In its third year of funding, this National Science Foundation project has proven that human experts can look at an object on an assembly line and through sensors from their brain tell a robot to remove a defective object from a conveyor belt.

PhD student Yao Li demonstrates the technology which uses brain control interface to send signals to a robot.
PhD student Yao Li demonstrates the technology which uses brain control interface to send signals to a robot.
“The robot is actually monitoring your thinking process,” Kesavadas said. “If the robot realizes you saw something bad, it should go take care of it. That is the fundamental idea in manufacturing we are trying to explore.”

In the virtual reality lab, Kesavadas and PhD student Yao Li have devised a system that runs parts through a conveyer belt; a camera takes pictures of the objects and relays those pictures to a computer screen. The operator, wearing a helmet with sensors, looks at those pictures on the screen. When the operator detects a defective object, the brain generates a certain frequency. That signal is then sent to the robot, which then removes the object from the belt.

The project, funded by the NSF’s National Robotic Initiative, uses a technique called SSVEP (Steady State Visually Evoked Potentials), which takes brain signals that are natural responses to visual stimulation at specific frequencies. When the retina is excited by a visual stimulus ranging from 3.5 Hz to 75 Hz, the brain generates electrical activity at the same (or multiples of) frequency of the visual stimulus. It essentially creates a frequency in the brain that matches the frequency of the object that person is looking.

“The signals from the brain are very similar for everybody and we know which part of the brain gives certain signals,” Kesavadas explained. “Implementing that in the real world is tougher in that through BCI, you have to pick up the signal precisely.”

Kesavadas indicates that in high volume manufacturing, robots can be programmed to detect the defect on their own, but that programming is often time consuming and expensive.

“Currently programming robots takes a significant amount of time and expertise and technicians who are fully trained to use them,” he said. “In high volume manufacturing, the time for programming the robot is well spent. However, if you go into an unstructured environment, not just in manufacturing but even in agriculture or medicine, where the environment keeps changing, you don’t get nearly the return on your investment. Our goal is to take the knowledge and expertise of the operator and communicate that to a robot in certain situations.
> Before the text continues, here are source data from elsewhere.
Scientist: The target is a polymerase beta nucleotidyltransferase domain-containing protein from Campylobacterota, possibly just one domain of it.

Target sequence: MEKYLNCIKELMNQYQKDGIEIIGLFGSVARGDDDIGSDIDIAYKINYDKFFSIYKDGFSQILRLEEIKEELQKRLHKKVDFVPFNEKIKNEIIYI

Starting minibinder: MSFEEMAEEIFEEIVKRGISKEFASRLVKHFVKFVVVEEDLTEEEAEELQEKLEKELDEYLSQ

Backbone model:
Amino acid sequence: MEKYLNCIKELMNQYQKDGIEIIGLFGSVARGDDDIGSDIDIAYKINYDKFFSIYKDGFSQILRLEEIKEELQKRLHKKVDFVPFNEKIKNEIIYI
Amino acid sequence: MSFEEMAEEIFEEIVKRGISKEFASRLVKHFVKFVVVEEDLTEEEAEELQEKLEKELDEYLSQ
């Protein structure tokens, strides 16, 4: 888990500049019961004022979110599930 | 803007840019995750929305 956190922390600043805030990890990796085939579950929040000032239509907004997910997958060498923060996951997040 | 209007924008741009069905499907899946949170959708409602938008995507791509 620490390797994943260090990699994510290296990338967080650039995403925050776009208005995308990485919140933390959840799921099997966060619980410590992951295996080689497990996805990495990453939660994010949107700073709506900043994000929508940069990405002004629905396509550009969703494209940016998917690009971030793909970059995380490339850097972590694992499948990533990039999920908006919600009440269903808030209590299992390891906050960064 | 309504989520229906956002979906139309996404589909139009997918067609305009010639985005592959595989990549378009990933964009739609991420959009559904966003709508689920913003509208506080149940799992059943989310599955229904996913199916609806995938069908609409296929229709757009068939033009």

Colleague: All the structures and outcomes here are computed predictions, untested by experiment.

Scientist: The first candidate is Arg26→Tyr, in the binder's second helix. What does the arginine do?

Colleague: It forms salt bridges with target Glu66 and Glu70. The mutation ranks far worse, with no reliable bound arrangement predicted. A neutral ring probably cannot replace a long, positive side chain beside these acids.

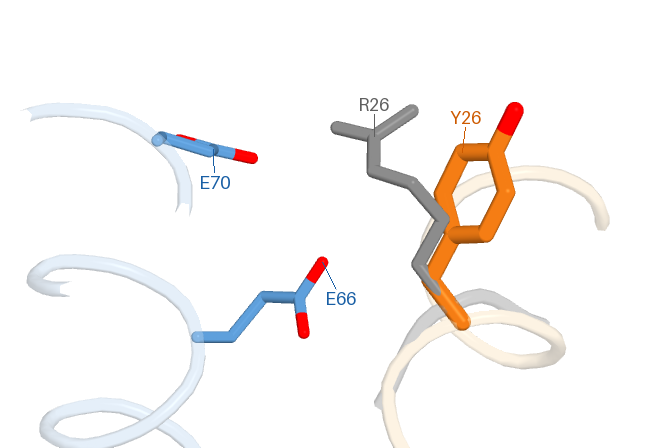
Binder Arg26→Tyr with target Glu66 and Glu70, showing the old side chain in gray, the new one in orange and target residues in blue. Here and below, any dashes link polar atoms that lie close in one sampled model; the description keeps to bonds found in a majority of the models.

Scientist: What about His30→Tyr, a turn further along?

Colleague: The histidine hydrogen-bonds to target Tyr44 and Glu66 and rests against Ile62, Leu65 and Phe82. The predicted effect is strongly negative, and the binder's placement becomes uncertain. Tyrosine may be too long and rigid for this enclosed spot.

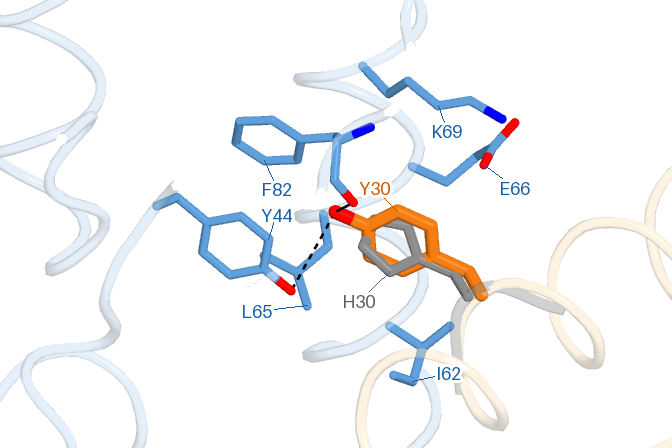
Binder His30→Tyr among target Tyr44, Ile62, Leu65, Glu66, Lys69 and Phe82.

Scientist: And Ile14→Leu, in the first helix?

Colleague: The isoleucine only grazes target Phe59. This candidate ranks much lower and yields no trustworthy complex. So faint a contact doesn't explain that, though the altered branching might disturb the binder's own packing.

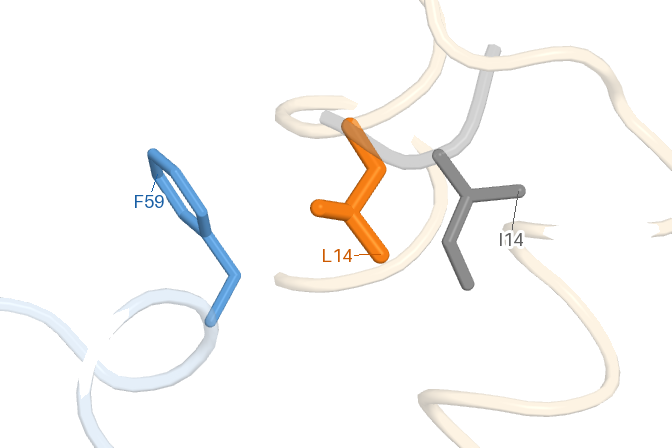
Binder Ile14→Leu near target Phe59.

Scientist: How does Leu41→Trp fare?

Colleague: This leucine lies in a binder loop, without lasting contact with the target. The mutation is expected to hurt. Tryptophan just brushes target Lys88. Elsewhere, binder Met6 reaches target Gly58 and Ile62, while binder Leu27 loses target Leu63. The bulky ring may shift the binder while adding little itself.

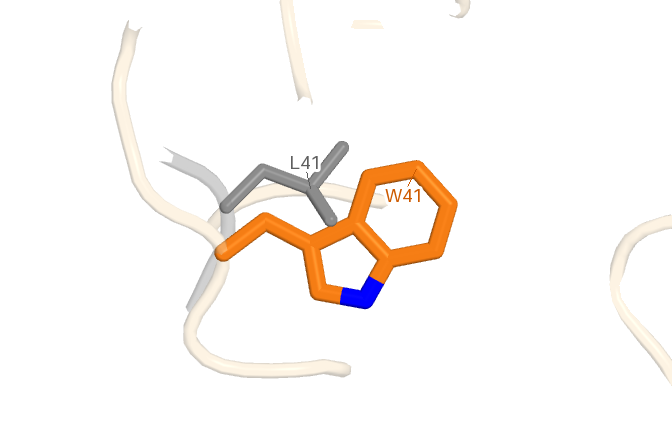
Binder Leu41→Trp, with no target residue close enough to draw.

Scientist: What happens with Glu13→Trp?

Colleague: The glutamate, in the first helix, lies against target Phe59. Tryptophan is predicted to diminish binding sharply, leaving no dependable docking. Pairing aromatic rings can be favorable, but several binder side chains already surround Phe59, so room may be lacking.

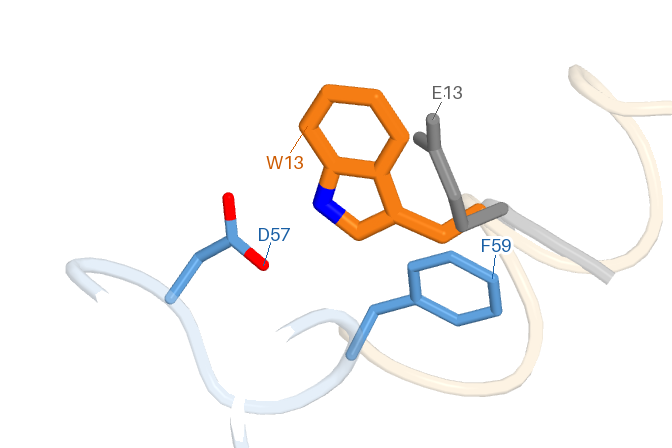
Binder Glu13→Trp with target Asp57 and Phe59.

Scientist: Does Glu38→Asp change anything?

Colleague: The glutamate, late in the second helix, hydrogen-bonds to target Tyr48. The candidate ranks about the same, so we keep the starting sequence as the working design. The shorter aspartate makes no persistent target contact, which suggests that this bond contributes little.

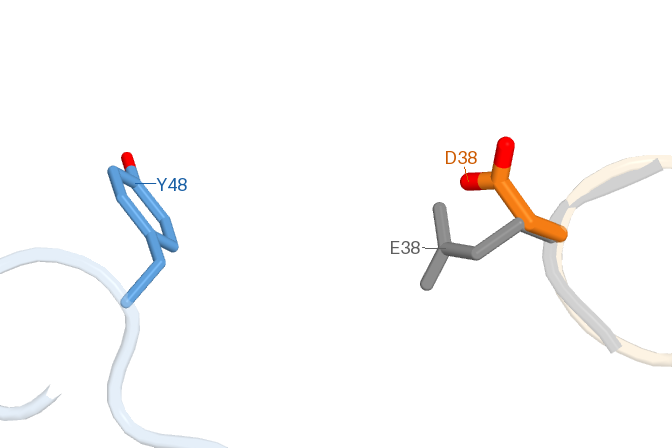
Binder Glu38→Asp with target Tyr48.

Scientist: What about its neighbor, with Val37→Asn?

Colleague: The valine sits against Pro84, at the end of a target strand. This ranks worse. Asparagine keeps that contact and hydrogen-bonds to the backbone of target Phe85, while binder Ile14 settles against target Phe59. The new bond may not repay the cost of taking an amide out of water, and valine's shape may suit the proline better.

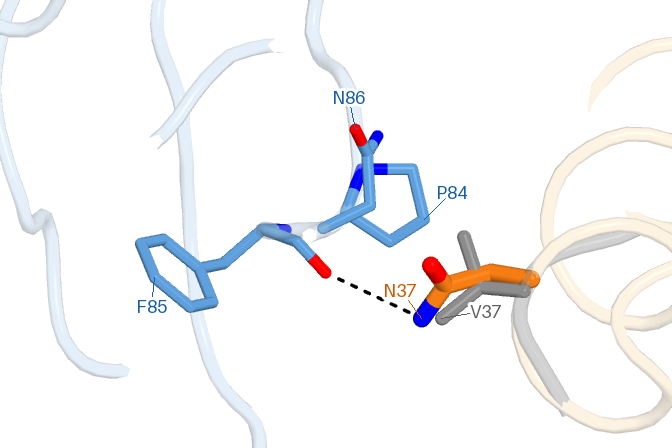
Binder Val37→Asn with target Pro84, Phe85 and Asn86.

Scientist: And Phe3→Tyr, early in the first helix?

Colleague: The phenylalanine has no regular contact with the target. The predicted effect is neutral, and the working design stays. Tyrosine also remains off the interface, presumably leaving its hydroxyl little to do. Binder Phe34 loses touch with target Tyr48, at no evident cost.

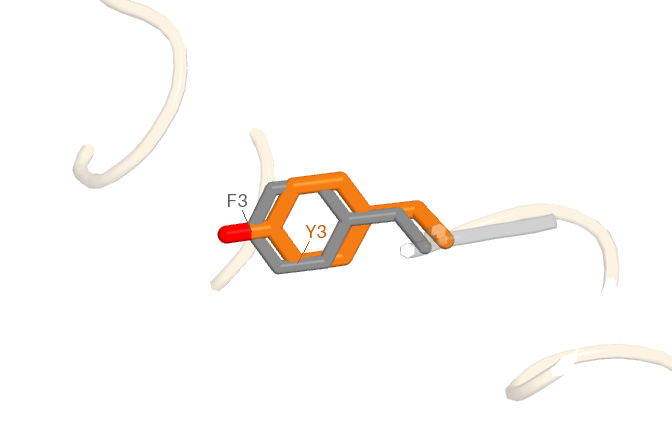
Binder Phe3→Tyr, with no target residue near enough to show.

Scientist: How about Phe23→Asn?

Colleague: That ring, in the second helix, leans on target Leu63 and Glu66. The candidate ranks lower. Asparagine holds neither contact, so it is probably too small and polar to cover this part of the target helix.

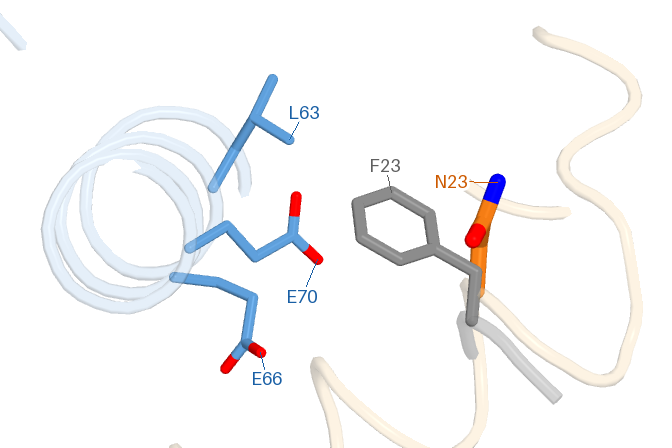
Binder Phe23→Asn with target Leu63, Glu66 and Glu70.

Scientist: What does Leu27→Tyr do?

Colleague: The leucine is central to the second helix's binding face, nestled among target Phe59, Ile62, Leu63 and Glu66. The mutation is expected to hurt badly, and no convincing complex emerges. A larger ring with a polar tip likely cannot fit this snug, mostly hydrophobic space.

If we can prove that process is effective, it can save significant time and money.”

Kesavadas has long been at the forefront at bringing virtual reality to medicine and directs the Health Care Engineering Systems Center on the Illinois campus. So while this technology has immediate benefits to manufacturing, he believes it can have an even greater impact on the medical field. For example, a paraplegic could tell a robot to bring a certain object to them simply by sending the right signal.

Kesavadas notes that while the technology exists, it requires a surgeon to place the sensor inside the brain.

“As we devise an external system to become much more consistent and reliable, it will benefit many people,” he said. “Surgically placing the sensors is a more expensive, invasive, and risky process.”

For now, Kesavadas is striving to ignite excitement in manufacturing to realize the technology’s potential. He presented his findings to the NSF in early December.

“Until now, there has been no research in using brain computer interfacing for manufacturing,” Kesavadas said. “Our goal at the onset was to prove these technologies can actually work and that the robots can be used in a more friendly way in manufacturing. We have done that. The next stage is to coordinate with industries that would need this kind of technology and do a demonstration in a real-life environment.  We want industry to know the potential of this technology, ignite the thinking process and how they can use the role of brain computer interface as a whole to bring a more competitive edge to the industry.”